╭─ Material provided

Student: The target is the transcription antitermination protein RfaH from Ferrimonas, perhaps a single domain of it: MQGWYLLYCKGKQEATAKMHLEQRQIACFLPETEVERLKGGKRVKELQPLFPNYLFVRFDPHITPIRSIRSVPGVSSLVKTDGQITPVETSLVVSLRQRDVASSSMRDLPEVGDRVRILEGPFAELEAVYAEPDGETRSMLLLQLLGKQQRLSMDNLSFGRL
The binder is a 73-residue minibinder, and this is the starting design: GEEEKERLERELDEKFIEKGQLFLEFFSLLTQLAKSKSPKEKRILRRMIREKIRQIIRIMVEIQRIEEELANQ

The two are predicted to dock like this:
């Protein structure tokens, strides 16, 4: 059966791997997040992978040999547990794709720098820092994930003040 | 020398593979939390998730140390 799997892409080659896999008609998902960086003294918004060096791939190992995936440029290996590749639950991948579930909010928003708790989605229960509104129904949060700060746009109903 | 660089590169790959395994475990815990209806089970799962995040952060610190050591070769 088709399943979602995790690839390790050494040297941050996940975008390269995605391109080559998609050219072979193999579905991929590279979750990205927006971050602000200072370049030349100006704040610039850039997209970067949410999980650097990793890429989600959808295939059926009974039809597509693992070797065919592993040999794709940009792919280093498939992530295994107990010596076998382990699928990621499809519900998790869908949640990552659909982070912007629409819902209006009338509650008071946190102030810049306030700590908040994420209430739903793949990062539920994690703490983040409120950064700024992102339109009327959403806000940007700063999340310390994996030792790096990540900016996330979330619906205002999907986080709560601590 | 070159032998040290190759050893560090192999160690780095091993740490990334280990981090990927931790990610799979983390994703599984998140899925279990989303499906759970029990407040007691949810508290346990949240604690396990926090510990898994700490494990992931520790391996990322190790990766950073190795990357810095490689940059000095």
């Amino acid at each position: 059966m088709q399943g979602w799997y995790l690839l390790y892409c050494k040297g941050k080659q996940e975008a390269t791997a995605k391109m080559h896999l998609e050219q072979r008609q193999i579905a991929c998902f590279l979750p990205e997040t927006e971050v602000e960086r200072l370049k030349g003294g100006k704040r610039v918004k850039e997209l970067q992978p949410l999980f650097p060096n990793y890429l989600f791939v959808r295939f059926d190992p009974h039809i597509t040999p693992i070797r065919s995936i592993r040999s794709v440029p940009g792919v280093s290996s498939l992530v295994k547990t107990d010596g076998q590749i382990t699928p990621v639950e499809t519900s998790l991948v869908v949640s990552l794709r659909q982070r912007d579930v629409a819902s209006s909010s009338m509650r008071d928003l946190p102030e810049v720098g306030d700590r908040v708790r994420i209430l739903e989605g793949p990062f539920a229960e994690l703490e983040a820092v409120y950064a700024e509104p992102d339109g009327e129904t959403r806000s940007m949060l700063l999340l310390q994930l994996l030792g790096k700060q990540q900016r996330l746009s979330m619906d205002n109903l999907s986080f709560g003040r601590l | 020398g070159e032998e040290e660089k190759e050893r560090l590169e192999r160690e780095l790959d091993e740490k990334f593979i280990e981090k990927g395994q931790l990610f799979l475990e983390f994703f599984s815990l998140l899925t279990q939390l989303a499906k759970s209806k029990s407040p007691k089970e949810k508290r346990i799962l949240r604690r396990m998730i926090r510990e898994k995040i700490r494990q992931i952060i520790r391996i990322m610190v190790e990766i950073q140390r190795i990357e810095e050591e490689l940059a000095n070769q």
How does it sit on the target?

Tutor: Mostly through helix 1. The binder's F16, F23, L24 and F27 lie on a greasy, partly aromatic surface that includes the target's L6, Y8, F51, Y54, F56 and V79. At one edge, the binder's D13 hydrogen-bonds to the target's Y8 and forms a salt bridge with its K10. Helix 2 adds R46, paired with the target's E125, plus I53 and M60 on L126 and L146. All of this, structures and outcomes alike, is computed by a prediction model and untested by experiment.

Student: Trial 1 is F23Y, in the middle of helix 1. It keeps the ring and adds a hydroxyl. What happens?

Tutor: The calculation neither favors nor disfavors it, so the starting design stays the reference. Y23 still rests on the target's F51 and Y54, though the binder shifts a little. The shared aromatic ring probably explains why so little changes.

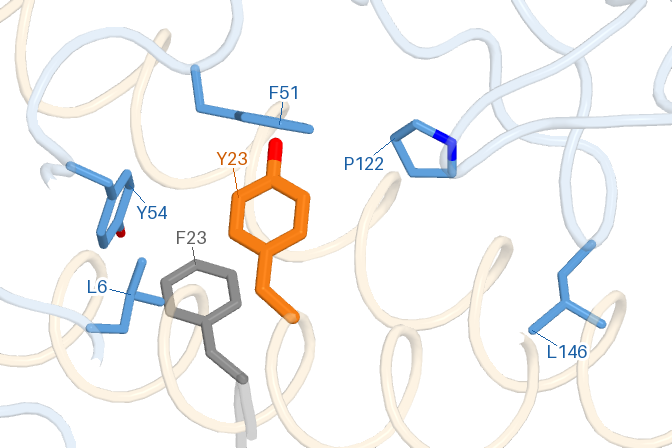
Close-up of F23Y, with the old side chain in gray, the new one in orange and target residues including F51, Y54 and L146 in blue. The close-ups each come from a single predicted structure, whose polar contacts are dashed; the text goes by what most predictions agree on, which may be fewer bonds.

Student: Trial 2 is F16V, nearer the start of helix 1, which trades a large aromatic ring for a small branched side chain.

╰─

# Assignment
Lines from the start of the records through the one containing "The two are" are what should be retyped, exactly and in full, both ends included.

# Response area
Student: The target is the transcription antitermination protein RfaH from Ferrimonas, perhaps a single domain of it: MQGWYLLYCKGKQEATAKMHLEQRQIACFLPETEVERLKGGKRVKELQPLFPNYLFVRFDPHITPIRSIRSVPGVSSLVKTDGQITPVETSLVVSLRQRDVASSSMRDLPEVGDRVRILEGPFAELEAVYAEPDGETRSMLLLQLLGKQQRLSMDNLSFGRL
The binder is a 73-residue minibinder, and this is the starting design: GEEEKERLERELDEKFIEKGQLFLEFFSLLTQLAKSKSPKEKRILRRMIREKIRQIIRIMVEIQRIEEELANQ

The two are predicted to dock like this:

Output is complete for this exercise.